Theresa Pollack was represented by the Scott-McKennis Fine Art gallery in Carytown and later at the Reynolds Gallery on East Franklin Street, where over 100 Pollack paintings and drawing were sold.

==Vice-President of the Richmond Artists Association==
Theresa Pollak was an early member and Vice President of the Richmond Artists Association (RAA) (also known as RAA) from 1958-1959. In 1978, she became a lifetime Honorary Member and was a frequent exhibitor with RAA as long as that organization existed.

==Exhibitions and honors==
Pollak participated in numerous exhibitions including the Whitney Museum of American Art's First Biennial of Contemporary Painting in 1932 and group exhibitions at Rockefeller Center in New York City in 1936. Annually she participated in the Virginia Museum of Fine Arts' American Painting Biennial and Exhibition of Virginia Artists and The Richmond Scene exhibition at the Valentine Museum. In 1939, she received first prize at the Virginia Museum of Fine Arts' Virginia Artists Biennial. In the 1970s Pollak's art was exhibited at Scott-McKennis Fine Art, a gallery owned by her former student Gail McKennis, and she maintained an upstairs art studio on Thompson Street, between Cary Street and Floyd Avenue. Her art was shown in Richmond Artist Association and Virginia Museum of Fine Arts juried shows, as well as in invitational and curated shows at local venues Reynolds/Minor Gallery, Artspace 1306, Artspace, and Art6 Gallery.

She was the first Richmond artist honored by the Virginia chapter of the Women's Caucus for Art as an "Artist of the Year." In 1951 Mary Baldwin College honored Pollak with a solo show and the Anderson Gallery at Virginia Commonwealth University honored her with a retrospective in 1969. Richmond Magazine named its annual awards for excellence in the arts "Pollak Awards" in her honor. In 1975, she was a participant in Virginia Commonwealth University's Oral History Program.

In 1971, The Pollak Building at the Virginia Commonwealth University's School of the Arts was named for her.

On her 100th birthday, in 1999, Richmond Mayor Tim Kaine issued a letter of proclamation honoring her accomplishments and a commemorative poster, issued by Virginia Commonwealth University, was distributed at more than 20 galleries throughout Richmond. The poster is a reproduction of Pollak's 1930 painting "Maxine".

On May 12, 2015 the Richmond Times Dispatch announced that Virginia Commonwealth University's Anderson Gallery was closed and that the Anderson Gallery Collections, including its holdings of art by Theresa Pollak, would be moved to VCU's James Branch Cabell Library.

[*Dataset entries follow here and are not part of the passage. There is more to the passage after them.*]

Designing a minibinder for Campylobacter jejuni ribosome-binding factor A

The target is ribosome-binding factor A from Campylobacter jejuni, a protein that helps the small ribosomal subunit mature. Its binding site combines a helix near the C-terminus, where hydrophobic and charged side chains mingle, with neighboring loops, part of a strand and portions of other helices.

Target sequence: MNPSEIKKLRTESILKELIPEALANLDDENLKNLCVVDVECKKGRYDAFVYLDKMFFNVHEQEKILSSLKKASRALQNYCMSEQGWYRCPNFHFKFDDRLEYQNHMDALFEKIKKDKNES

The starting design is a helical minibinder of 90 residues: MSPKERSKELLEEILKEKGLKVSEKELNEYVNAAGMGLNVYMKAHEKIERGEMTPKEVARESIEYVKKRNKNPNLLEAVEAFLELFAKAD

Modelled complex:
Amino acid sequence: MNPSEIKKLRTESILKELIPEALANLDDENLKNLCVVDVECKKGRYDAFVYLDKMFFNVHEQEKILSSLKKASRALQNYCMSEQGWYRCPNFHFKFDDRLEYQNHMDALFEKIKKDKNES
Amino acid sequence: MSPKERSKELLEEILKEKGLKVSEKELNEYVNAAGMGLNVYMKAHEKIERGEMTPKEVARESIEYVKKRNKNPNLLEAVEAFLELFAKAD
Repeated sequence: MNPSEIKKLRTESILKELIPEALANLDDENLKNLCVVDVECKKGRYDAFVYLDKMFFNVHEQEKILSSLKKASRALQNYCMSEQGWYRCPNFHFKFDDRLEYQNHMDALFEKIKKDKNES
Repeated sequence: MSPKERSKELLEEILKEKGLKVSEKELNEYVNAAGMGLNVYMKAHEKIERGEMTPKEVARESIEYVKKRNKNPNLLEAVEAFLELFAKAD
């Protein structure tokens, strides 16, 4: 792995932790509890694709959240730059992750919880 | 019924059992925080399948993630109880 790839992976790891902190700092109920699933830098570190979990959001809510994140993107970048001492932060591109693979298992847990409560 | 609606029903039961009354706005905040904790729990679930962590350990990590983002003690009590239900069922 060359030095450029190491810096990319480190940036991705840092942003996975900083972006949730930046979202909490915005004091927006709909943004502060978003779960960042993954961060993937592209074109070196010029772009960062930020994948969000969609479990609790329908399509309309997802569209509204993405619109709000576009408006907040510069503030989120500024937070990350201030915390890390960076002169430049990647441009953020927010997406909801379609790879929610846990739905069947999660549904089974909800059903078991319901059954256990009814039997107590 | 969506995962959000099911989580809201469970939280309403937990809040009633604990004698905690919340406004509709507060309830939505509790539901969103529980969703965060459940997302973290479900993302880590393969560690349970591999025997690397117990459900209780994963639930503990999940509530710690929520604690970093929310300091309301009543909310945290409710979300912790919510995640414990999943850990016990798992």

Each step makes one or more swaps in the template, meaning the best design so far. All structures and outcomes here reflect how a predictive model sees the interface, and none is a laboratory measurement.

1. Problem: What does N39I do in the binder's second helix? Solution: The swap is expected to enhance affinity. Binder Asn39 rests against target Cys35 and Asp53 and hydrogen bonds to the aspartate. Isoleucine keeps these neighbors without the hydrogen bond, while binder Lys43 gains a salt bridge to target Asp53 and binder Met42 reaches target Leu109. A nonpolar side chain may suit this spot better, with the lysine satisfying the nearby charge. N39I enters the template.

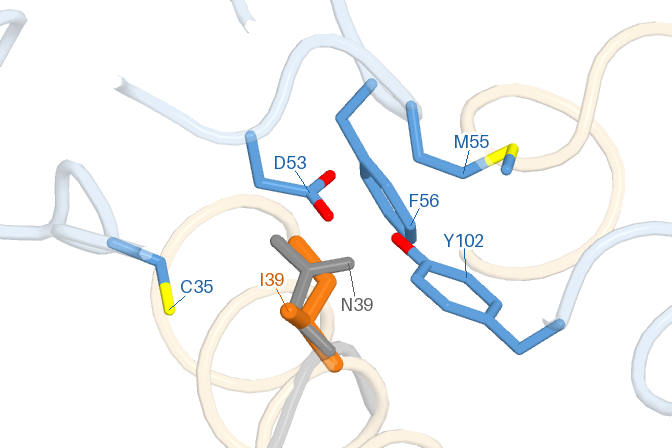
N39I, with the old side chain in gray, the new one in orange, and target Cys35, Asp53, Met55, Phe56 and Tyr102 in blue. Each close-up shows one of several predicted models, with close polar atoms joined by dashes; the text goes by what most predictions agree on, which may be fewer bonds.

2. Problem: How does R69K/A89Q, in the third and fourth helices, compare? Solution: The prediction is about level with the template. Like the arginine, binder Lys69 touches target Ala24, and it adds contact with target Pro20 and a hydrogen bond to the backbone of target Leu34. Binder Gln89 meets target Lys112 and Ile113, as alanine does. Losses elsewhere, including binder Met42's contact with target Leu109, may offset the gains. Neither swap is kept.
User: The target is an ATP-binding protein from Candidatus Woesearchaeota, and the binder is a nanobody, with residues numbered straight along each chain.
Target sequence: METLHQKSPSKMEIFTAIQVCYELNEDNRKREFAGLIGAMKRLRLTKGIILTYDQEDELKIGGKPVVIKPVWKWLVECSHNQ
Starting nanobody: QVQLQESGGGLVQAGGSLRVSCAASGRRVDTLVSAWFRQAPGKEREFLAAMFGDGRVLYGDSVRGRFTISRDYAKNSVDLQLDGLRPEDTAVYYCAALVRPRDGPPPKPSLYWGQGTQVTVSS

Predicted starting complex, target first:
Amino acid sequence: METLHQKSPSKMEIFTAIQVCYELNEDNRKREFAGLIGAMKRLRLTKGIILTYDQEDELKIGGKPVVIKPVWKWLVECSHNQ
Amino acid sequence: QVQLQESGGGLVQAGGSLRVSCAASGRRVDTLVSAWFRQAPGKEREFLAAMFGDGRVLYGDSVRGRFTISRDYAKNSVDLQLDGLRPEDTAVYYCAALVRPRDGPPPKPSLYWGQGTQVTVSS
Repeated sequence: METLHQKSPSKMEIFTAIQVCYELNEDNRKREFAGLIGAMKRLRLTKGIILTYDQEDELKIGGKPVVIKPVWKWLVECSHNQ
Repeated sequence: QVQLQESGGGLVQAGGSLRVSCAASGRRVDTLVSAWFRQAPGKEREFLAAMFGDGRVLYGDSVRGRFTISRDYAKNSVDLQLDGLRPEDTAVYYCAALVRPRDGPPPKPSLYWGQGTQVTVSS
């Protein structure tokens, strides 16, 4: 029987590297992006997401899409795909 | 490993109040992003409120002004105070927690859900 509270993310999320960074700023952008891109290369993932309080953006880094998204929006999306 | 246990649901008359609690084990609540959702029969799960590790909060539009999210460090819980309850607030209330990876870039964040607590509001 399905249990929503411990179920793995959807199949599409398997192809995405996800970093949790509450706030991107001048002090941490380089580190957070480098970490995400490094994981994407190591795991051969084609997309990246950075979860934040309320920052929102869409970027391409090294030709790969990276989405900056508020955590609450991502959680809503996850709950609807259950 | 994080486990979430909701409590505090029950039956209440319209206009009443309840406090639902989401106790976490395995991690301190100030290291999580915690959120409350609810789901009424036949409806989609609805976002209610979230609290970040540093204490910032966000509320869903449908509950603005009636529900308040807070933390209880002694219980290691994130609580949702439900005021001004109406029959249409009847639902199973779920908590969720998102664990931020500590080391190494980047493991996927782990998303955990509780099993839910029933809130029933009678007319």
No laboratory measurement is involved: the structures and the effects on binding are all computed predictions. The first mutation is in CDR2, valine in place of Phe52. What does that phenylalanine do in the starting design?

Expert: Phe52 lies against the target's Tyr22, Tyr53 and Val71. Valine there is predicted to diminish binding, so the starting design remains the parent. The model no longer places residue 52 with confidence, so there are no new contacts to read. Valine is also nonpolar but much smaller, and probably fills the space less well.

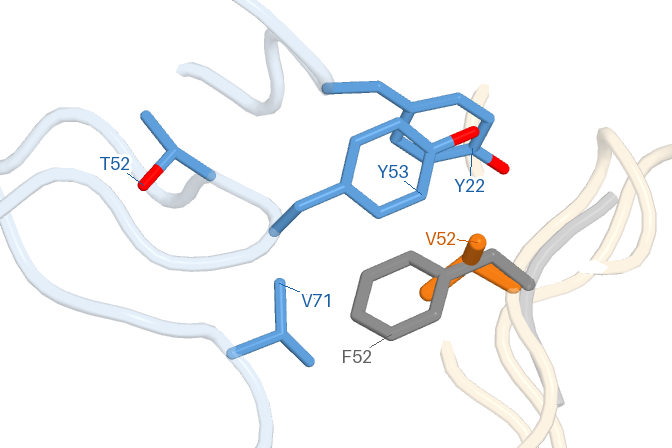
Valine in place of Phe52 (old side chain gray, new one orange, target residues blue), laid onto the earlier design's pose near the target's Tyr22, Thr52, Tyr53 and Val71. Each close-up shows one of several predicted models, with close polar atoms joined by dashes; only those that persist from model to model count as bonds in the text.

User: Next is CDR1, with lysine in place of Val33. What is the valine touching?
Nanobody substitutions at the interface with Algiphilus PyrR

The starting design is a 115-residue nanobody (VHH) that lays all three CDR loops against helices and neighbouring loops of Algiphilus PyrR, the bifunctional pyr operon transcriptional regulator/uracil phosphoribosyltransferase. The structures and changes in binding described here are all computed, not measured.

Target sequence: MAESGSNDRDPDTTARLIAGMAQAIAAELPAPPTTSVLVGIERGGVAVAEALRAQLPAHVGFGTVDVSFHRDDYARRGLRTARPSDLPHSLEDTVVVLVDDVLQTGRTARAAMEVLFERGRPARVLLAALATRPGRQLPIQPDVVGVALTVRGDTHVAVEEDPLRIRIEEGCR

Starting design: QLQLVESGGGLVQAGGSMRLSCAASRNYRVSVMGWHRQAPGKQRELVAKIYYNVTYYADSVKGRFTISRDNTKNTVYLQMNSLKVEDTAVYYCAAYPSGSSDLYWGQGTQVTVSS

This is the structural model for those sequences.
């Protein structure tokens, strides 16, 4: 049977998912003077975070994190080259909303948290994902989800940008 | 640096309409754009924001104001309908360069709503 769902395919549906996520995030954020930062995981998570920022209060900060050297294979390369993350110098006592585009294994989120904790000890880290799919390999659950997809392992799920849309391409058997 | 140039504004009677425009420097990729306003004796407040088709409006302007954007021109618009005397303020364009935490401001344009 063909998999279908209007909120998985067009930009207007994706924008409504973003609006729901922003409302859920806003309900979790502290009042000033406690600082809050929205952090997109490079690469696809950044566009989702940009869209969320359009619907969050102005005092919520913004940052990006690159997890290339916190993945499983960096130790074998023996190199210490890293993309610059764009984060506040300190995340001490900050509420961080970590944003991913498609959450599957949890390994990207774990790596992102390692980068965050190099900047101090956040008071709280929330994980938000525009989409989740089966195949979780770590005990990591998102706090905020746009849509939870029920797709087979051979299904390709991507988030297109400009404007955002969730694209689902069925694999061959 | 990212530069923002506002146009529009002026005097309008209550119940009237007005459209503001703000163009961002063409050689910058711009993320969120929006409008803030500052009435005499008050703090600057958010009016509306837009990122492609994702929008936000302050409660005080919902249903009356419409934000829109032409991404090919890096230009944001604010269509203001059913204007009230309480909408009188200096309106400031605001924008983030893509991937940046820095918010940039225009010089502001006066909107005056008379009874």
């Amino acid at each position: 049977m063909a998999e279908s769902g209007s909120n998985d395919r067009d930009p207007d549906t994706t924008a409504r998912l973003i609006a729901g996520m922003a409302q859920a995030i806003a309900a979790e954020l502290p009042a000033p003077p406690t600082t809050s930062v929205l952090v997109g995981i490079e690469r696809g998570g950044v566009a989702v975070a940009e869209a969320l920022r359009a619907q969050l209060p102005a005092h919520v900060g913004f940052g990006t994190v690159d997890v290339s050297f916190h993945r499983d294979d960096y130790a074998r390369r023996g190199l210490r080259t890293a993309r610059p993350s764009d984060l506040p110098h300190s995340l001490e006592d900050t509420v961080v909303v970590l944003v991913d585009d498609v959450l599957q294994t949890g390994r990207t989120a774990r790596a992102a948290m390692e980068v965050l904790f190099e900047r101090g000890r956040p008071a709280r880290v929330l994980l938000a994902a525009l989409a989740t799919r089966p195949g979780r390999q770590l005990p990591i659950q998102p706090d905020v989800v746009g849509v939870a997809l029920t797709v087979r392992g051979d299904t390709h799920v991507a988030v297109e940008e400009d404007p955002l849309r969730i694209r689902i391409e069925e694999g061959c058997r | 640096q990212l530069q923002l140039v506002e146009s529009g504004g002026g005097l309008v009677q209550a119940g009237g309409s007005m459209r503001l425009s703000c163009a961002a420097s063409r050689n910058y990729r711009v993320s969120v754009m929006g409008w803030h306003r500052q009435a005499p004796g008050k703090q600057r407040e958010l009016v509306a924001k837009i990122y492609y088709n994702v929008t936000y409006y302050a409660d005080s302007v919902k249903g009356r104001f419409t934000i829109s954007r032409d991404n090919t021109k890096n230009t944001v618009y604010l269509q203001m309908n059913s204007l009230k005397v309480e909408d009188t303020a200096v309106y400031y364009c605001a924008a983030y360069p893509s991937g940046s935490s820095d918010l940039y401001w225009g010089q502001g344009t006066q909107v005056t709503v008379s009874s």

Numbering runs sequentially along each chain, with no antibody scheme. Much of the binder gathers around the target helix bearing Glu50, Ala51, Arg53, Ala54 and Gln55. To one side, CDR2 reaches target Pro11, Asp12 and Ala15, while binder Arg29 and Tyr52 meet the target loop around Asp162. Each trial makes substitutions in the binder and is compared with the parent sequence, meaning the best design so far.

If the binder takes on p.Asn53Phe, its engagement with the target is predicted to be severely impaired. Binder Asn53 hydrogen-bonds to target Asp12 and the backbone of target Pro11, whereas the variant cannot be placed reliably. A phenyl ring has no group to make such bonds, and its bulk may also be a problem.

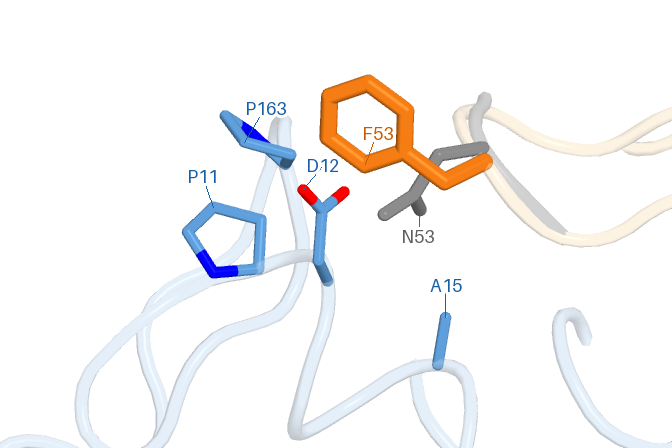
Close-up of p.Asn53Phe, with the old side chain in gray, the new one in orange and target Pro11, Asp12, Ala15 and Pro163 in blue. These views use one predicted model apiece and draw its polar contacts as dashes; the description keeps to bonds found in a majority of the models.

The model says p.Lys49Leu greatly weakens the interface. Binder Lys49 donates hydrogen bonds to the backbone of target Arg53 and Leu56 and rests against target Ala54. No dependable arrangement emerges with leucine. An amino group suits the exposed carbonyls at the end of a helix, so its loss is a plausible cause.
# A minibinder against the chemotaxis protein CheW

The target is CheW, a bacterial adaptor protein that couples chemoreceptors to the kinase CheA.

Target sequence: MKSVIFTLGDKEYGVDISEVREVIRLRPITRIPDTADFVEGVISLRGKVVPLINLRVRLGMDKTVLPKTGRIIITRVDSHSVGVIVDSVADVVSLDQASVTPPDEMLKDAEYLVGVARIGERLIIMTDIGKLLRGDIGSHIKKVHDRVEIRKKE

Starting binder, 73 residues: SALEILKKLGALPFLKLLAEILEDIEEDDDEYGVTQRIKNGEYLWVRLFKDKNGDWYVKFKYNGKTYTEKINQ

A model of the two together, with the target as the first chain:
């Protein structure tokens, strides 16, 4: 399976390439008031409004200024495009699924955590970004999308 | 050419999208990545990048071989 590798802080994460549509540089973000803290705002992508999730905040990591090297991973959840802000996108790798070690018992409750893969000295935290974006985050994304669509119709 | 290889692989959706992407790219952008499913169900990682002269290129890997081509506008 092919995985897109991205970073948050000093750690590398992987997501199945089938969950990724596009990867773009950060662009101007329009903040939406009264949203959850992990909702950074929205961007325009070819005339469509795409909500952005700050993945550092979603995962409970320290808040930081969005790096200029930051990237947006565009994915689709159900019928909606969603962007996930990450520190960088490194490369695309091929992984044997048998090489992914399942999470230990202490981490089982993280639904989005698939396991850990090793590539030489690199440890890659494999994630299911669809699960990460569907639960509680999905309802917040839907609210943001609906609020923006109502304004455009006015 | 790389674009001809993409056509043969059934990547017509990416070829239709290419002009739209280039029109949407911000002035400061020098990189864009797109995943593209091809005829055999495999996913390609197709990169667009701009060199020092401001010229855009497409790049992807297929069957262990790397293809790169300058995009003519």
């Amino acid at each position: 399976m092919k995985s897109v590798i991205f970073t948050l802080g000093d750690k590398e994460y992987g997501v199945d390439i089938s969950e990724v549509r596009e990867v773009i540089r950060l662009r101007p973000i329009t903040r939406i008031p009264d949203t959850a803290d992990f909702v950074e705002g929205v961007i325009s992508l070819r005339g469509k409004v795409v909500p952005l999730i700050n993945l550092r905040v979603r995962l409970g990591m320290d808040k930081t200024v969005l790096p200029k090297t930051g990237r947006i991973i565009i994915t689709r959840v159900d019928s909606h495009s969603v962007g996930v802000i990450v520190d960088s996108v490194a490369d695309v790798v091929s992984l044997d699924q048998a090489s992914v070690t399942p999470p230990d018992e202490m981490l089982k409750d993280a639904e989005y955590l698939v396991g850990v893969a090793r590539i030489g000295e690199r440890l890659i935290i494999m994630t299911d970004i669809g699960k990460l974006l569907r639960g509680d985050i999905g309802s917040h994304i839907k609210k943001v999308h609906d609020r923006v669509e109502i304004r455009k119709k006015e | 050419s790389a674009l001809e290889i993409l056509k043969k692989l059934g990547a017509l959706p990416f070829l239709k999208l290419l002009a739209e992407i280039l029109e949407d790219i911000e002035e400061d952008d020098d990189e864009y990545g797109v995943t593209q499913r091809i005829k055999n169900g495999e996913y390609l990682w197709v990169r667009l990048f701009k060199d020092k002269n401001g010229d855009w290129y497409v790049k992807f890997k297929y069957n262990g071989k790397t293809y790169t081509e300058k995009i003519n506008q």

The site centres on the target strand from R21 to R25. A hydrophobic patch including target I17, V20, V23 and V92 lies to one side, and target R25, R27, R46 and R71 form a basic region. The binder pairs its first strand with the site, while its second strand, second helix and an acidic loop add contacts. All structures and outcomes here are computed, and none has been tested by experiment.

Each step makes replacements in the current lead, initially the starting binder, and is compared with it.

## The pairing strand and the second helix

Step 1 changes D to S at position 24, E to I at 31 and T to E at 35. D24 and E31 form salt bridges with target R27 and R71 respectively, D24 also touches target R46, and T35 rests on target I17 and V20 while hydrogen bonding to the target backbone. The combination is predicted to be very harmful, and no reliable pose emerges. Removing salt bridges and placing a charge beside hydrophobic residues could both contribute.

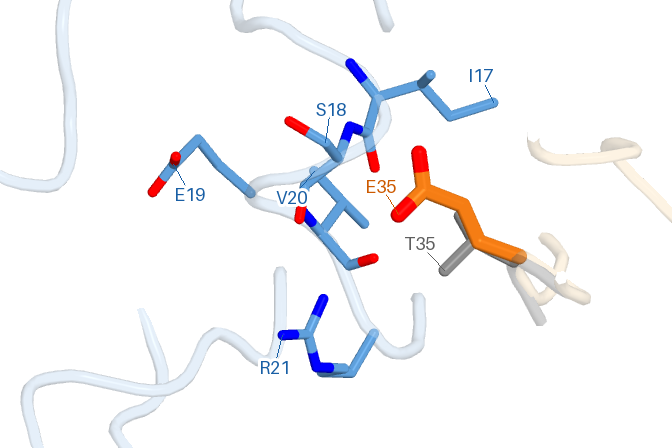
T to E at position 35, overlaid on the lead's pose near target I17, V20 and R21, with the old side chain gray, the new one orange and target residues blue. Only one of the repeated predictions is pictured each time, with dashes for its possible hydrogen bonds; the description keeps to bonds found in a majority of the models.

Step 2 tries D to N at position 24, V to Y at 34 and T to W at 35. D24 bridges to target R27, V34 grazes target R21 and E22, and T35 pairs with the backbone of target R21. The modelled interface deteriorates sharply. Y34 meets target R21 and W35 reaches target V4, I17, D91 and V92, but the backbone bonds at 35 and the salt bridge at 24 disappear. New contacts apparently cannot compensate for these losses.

The Theresa Pollak Prizes for Excellence in the Arts, so named in her honor, has been awarded by Richmond Magazine to artists associated with the Richmond region since 1998. Honorees have included: Bosnian-born artist Tanja Softić, Professor of Art at the University of Richmond (2012); television writer, producer, and director Vince Gilligan; visual artist Sonya Clark (2014); theater set designer Terrie Moore; and in 2017, painter Thomas Van Auken.

In 2018 the Virginia Capitol Foundation announced that Pollak's name would be included on the Virginia Women's Monument's glass Wall of Honor.

Pollak's works are in the permanent collections of The Virginia Museum of Fine Arts, The Chrysler Museum, the Valentine, Virginia Commonwealth University, and the University of Richmond among others.